Exercise prompt ▸ Please copy the lines below, exactly as they are, from the one with "Binder Q54, in" through the one with "# Reading antibody", and leave out the pictures.

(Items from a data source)

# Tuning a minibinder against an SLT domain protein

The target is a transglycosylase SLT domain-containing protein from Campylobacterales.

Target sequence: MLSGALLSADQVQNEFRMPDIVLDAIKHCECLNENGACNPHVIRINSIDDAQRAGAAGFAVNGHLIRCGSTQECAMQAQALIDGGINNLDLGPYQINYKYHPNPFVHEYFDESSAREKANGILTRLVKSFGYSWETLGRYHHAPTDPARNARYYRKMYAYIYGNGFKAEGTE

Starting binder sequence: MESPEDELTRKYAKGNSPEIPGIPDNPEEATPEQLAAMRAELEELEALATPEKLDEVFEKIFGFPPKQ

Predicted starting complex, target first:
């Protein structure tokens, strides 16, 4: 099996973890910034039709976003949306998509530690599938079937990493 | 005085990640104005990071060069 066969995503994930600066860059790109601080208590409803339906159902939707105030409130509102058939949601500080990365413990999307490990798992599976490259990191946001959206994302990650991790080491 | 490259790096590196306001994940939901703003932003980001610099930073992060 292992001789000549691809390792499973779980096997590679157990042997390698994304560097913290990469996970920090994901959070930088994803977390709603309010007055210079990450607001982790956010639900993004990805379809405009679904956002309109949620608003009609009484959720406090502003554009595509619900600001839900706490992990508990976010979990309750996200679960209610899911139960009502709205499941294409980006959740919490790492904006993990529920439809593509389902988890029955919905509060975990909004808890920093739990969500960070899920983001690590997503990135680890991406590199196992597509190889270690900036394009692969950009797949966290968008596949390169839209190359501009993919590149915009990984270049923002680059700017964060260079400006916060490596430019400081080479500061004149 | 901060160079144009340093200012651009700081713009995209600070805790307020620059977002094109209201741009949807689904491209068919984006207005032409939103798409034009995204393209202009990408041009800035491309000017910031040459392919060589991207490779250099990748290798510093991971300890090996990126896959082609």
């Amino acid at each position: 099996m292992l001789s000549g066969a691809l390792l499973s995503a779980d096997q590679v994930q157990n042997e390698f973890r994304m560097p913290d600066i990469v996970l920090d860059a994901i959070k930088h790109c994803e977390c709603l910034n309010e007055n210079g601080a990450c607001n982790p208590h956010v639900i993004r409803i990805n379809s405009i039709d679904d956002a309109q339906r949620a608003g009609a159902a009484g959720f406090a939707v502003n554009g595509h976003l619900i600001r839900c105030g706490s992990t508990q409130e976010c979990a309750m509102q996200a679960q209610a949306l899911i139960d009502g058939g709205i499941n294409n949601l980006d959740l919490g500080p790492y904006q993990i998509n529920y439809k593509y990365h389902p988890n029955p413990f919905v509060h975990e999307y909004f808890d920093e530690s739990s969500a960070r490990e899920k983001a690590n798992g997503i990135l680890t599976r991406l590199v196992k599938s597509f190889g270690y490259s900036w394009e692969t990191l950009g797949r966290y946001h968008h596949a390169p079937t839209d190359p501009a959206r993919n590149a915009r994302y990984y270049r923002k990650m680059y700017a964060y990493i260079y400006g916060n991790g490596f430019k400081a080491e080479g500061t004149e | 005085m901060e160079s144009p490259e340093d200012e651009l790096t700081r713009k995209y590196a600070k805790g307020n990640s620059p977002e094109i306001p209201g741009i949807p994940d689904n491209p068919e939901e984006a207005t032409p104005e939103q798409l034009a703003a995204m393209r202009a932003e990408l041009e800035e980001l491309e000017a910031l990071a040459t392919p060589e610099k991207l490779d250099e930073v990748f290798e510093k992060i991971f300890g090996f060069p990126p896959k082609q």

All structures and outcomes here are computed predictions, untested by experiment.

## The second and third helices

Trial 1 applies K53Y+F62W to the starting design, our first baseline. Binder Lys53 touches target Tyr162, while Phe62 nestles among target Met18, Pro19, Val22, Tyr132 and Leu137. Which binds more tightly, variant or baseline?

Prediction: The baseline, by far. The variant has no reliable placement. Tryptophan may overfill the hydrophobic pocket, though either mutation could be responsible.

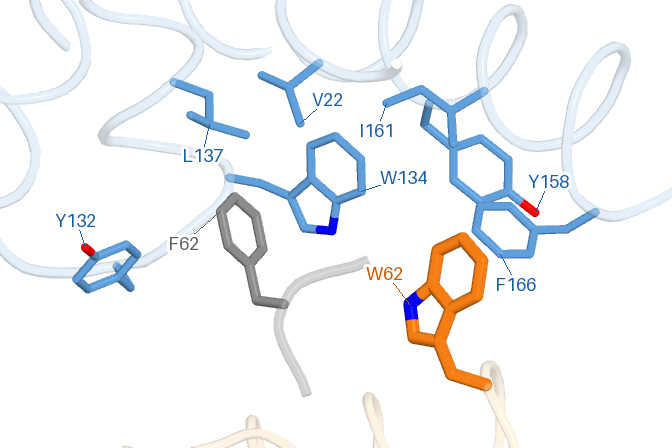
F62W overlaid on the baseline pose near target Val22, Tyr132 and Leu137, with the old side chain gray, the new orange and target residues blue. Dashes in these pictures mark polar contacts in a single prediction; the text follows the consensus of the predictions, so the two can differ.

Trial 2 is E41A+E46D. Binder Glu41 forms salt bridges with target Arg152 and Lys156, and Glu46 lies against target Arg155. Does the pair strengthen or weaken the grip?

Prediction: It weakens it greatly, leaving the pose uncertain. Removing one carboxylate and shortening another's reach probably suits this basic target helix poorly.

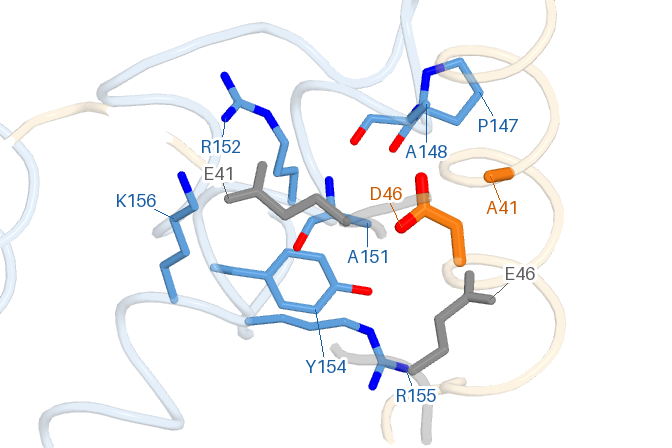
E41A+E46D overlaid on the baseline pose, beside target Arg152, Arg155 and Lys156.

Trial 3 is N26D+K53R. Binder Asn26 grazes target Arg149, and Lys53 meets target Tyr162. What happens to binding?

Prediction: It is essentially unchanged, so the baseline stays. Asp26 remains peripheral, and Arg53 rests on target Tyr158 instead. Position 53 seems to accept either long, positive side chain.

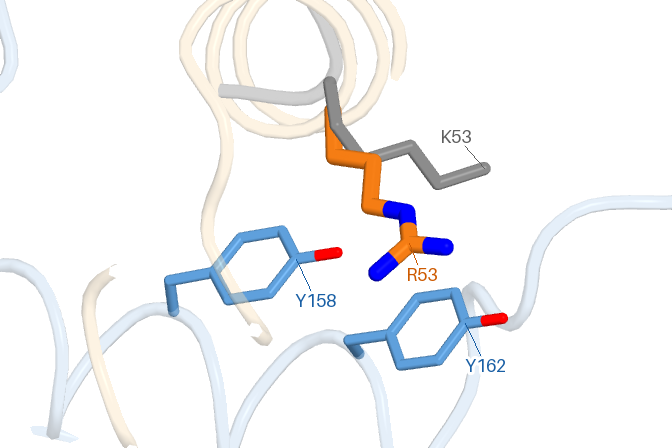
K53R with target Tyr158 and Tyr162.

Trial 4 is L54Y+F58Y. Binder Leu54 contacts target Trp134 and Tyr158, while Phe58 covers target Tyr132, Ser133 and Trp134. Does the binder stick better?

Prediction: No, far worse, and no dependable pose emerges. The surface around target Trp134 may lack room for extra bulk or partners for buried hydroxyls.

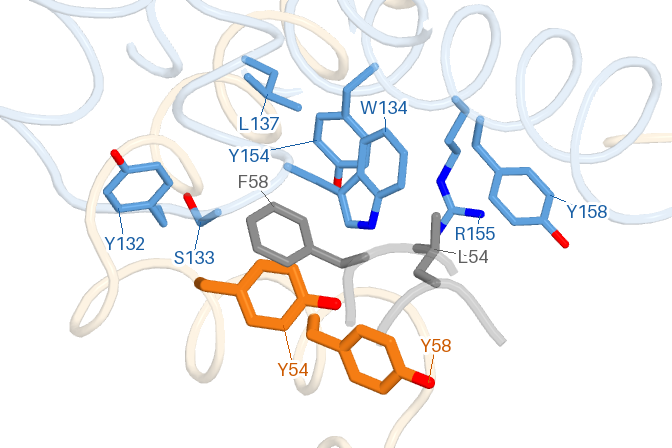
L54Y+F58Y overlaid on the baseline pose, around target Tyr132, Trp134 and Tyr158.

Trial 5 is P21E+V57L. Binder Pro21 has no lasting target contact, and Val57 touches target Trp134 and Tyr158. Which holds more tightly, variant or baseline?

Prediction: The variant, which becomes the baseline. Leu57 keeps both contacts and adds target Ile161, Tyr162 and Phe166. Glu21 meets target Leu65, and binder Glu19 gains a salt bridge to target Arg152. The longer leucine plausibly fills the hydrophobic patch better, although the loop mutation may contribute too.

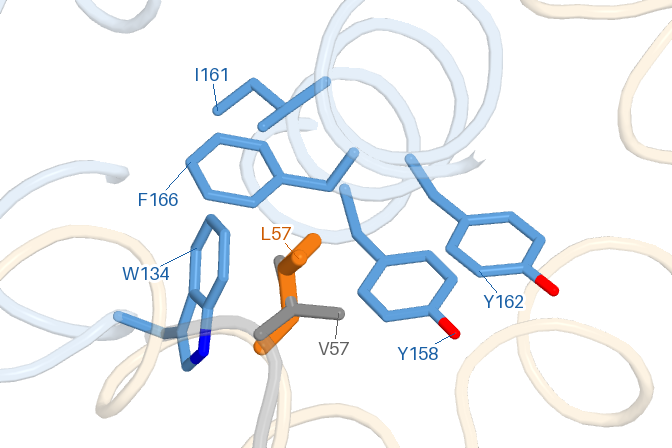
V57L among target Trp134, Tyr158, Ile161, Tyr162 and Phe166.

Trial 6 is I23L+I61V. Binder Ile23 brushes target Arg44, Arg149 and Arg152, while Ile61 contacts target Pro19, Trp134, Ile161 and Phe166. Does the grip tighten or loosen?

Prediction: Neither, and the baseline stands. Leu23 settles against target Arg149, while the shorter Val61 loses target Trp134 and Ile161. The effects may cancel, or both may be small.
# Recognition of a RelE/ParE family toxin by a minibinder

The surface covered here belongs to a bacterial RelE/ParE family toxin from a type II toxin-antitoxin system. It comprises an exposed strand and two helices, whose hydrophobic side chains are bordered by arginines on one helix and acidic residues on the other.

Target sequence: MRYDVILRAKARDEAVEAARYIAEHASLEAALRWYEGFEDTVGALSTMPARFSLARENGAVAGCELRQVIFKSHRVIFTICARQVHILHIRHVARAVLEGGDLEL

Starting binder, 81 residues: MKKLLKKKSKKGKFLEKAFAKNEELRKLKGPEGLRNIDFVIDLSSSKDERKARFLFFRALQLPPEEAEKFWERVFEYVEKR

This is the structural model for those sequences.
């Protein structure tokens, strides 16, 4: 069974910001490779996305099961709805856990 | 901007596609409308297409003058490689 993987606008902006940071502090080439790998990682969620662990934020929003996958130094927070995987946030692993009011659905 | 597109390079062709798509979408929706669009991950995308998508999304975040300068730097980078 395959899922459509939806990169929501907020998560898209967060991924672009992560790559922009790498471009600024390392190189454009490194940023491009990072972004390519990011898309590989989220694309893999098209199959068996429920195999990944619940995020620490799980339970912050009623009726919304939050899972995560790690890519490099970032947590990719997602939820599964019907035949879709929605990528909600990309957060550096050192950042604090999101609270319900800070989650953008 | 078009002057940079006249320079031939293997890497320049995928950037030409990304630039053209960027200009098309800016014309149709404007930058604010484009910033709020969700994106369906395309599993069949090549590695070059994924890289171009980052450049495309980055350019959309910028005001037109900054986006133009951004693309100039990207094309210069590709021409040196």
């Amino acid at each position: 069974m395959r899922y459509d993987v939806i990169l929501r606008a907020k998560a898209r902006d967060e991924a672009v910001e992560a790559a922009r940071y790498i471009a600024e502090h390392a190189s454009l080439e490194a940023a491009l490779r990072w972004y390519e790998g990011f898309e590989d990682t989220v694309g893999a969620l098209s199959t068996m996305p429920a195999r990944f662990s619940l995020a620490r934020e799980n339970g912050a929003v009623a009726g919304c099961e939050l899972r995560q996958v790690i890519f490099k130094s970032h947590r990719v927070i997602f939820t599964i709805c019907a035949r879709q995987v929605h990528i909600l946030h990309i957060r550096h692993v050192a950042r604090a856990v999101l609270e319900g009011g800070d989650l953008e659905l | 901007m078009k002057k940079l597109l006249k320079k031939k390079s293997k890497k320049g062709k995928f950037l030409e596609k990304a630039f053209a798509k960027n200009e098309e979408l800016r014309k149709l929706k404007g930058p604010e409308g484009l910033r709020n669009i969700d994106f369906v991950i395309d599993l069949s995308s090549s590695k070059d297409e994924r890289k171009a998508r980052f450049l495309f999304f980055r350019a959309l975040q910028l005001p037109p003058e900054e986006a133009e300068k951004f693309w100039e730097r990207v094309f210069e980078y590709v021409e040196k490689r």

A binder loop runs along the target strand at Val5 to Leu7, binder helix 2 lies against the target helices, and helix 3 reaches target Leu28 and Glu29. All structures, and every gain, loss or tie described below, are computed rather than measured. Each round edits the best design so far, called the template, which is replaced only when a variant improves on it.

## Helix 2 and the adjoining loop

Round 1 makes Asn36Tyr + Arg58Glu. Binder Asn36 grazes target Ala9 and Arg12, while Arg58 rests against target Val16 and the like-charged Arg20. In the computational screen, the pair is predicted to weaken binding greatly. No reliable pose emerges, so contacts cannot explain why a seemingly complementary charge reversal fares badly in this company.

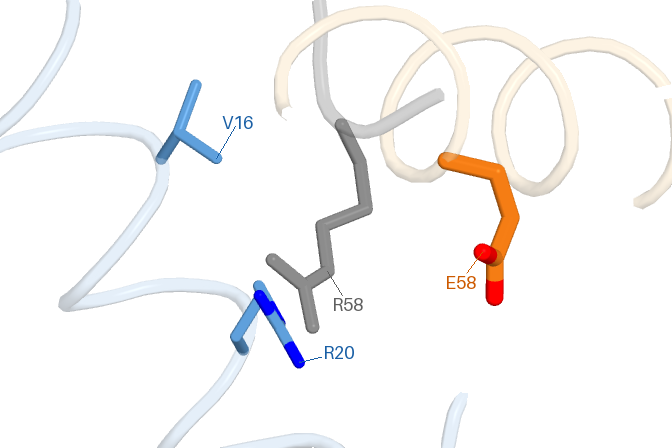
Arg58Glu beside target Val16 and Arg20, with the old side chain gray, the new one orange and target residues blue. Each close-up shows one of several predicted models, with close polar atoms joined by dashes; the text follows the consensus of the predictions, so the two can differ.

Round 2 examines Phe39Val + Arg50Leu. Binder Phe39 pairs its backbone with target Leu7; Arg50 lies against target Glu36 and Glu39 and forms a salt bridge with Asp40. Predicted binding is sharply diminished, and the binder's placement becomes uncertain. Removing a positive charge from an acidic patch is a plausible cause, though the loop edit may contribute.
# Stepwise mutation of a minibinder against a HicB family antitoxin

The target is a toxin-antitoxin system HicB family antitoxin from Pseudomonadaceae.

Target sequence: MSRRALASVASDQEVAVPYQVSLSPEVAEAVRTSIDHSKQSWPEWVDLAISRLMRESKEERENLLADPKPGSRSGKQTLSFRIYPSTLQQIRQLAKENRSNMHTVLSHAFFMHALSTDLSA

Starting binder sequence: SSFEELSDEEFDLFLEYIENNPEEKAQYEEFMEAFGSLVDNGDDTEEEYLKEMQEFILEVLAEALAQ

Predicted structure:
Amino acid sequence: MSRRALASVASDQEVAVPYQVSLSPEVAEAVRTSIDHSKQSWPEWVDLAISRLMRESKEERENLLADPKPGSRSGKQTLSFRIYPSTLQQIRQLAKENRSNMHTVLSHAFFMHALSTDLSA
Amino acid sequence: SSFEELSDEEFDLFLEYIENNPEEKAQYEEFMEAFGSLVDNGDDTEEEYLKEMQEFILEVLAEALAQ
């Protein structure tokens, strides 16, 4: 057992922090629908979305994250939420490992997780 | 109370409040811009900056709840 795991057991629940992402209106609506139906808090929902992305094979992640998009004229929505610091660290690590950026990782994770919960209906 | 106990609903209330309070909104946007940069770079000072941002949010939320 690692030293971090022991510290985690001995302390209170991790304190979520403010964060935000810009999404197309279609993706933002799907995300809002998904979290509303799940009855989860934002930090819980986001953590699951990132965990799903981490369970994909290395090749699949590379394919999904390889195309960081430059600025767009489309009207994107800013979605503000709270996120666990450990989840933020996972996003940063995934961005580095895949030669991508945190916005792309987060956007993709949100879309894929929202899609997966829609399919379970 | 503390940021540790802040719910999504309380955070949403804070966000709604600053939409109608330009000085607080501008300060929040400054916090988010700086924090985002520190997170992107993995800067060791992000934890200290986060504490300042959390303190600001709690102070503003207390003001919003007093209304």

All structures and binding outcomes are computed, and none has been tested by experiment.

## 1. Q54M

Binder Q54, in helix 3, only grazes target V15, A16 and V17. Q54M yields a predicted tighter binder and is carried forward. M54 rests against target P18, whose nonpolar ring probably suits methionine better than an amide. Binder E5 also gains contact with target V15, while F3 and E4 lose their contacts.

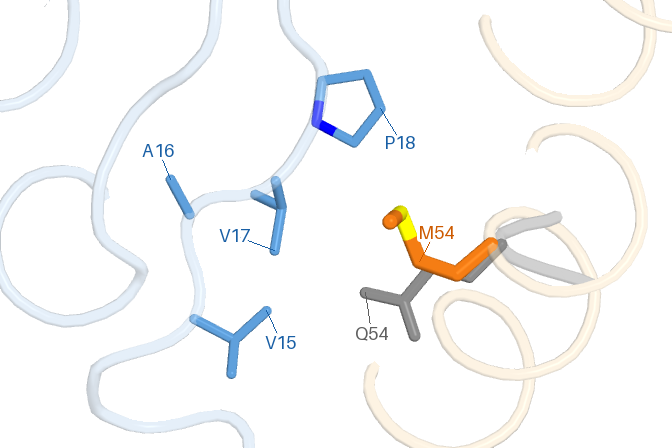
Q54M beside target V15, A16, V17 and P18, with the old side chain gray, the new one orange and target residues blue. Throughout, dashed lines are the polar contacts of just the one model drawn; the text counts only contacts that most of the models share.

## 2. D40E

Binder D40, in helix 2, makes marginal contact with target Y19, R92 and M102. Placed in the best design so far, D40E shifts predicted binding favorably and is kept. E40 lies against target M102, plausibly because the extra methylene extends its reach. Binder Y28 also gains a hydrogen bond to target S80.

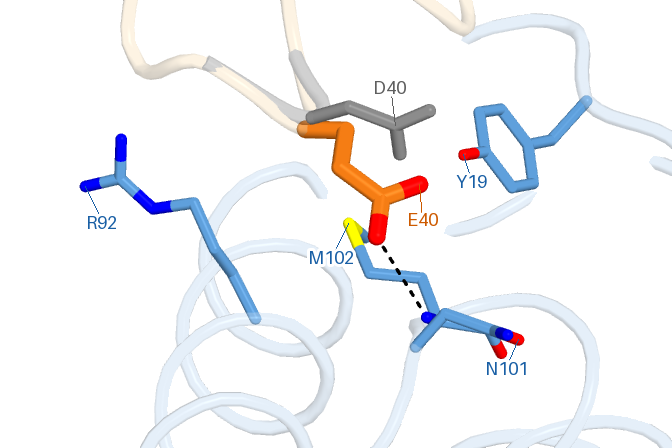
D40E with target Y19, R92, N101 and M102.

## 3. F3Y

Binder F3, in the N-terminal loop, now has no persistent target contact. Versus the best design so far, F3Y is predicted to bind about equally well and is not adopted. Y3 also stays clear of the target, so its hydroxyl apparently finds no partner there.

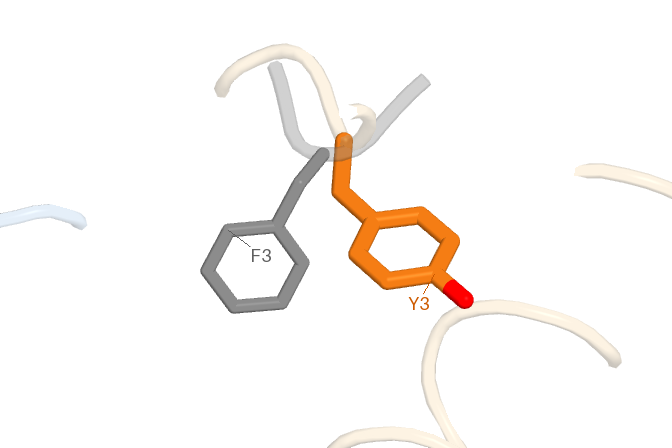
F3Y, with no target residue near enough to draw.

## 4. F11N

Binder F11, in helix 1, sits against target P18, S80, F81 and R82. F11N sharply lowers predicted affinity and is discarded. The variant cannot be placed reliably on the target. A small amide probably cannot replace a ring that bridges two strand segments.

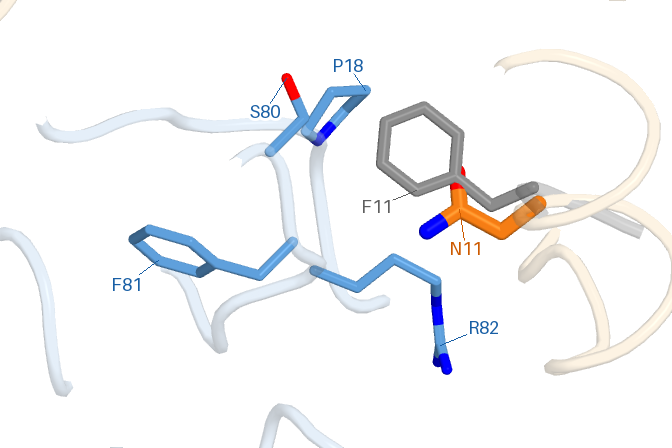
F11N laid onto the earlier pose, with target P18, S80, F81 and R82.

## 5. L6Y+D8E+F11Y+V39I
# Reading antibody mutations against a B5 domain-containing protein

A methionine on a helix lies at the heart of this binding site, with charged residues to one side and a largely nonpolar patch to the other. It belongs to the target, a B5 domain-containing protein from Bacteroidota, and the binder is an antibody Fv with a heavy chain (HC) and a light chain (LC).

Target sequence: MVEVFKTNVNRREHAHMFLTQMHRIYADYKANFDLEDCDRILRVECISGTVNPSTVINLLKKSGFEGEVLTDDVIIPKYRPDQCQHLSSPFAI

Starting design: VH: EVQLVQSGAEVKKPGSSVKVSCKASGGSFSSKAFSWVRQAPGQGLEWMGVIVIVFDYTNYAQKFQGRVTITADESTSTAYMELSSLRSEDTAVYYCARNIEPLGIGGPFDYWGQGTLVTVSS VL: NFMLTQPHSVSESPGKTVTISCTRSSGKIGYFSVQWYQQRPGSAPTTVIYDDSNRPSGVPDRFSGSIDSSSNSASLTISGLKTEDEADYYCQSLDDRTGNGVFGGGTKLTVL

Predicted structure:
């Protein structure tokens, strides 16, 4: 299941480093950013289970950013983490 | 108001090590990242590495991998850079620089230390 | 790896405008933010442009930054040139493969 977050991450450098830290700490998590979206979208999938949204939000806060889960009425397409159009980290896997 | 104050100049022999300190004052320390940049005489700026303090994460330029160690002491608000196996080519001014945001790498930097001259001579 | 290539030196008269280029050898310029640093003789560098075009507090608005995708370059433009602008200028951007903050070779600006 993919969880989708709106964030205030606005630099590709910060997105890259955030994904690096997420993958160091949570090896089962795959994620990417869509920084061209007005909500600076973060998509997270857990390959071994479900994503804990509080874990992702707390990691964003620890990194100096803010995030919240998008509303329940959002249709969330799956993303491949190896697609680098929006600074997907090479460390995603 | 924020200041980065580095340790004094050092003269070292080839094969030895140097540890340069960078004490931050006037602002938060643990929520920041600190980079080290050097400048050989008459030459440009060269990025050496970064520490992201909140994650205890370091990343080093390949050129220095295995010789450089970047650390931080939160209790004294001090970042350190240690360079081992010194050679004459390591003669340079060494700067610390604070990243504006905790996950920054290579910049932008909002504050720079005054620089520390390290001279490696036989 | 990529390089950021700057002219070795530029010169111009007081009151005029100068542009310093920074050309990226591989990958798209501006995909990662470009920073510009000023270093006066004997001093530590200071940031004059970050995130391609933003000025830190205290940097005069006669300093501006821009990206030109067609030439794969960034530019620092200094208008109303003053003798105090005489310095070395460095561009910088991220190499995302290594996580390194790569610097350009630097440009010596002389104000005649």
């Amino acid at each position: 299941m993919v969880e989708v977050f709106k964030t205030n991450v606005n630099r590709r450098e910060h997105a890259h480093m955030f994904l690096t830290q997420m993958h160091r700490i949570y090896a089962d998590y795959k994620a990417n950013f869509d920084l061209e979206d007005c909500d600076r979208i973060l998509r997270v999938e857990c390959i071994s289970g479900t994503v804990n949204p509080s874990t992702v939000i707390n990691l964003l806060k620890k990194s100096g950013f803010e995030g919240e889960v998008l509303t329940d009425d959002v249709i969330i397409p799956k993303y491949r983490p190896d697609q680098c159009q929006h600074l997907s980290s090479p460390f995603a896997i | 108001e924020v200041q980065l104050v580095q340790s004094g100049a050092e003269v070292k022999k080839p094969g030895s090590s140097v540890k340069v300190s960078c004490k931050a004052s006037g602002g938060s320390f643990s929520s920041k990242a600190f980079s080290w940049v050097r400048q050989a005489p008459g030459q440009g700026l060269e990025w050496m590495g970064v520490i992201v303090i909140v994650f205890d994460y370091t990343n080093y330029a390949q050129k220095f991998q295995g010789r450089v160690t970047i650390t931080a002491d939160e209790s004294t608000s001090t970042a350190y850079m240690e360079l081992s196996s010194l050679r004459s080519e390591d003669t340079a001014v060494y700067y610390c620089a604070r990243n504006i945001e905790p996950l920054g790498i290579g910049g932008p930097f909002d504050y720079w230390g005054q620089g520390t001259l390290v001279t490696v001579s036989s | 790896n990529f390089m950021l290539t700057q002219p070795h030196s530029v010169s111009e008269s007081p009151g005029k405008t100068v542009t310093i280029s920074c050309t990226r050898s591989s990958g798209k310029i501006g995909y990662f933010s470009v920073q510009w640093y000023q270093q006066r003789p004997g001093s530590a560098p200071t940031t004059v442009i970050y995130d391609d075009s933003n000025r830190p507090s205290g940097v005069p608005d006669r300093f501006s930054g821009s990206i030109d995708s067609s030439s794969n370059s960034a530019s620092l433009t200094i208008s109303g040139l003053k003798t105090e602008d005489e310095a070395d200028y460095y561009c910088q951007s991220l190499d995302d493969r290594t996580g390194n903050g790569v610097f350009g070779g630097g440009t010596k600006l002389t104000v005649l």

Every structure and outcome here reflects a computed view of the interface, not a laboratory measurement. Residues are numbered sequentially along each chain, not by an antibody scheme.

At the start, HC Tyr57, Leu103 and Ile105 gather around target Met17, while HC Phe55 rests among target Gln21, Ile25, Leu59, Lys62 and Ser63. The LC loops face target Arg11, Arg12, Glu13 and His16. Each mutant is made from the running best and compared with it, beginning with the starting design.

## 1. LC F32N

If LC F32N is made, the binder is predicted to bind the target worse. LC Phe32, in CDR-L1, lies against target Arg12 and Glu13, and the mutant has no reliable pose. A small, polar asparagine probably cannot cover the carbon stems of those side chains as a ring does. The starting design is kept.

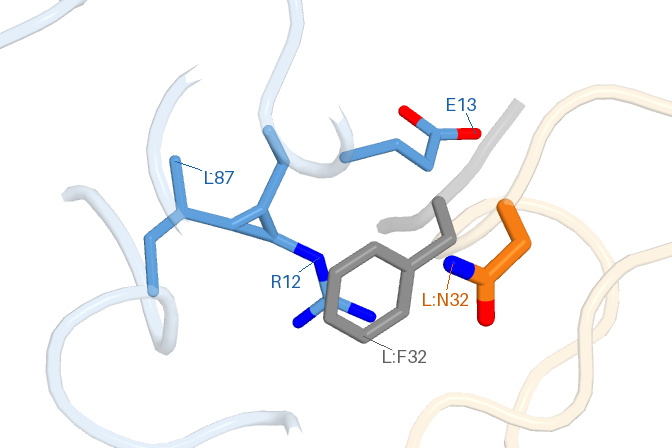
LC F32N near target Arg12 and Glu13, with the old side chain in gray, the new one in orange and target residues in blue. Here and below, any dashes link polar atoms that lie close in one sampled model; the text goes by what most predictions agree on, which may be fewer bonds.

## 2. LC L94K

Answer to this exercise ▸
Binder Q54, in helix 3, only grazes target V15, A16 and V17. Q54M yields a predicted tighter binder and is carried forward. M54 rests against target P18, whose nonpolar ring probably suits methionine better than an amide. Binder E5 also gains contact with target V15, while F3 and E4 lose their contacts.

Q54M beside target V15, A16, V17 and P18, with the old side chain gray, the new one orange and target residues blue. Throughout, dashed lines are the polar contacts of just the one model drawn; the text counts only contacts that most of the models share.

## 2. D40E

Binder D40, in helix 2, makes marginal contact with target Y19, R92 and M102. Placed in the best design so far, D40E shifts predicted binding favorably and is kept. E40 lies against target M102, plausibly because the extra methylene extends its reach. Binder Y28 also gains a hydrogen bond to target S80.

D40E with target Y19, R92, N101 and M102.

## 3. F3Y

Binder F3, in the N-terminal loop, now has no persistent target contact. Versus the best design so far, F3Y is predicted to bind about equally well and is not adopted. Y3 also stays clear of the target, so its hydroxyl apparently finds no partner there.

F3Y, with no target residue near enough to draw.

## 4. F11N

Binder F11, in helix 1, sits against target P18, S80, F81 and R82. F11N sharply lowers predicted affinity and is discarded. The variant cannot be placed reliably on the target. A small amide probably cannot replace a ring that bridges two strand segments.

F11N laid onto the earlier pose, with target P18, S80, F81 and R82.

## 5. L6Y+D8E+F11Y+V39I
# Reading antibody mutations against a B5 domain-containing protein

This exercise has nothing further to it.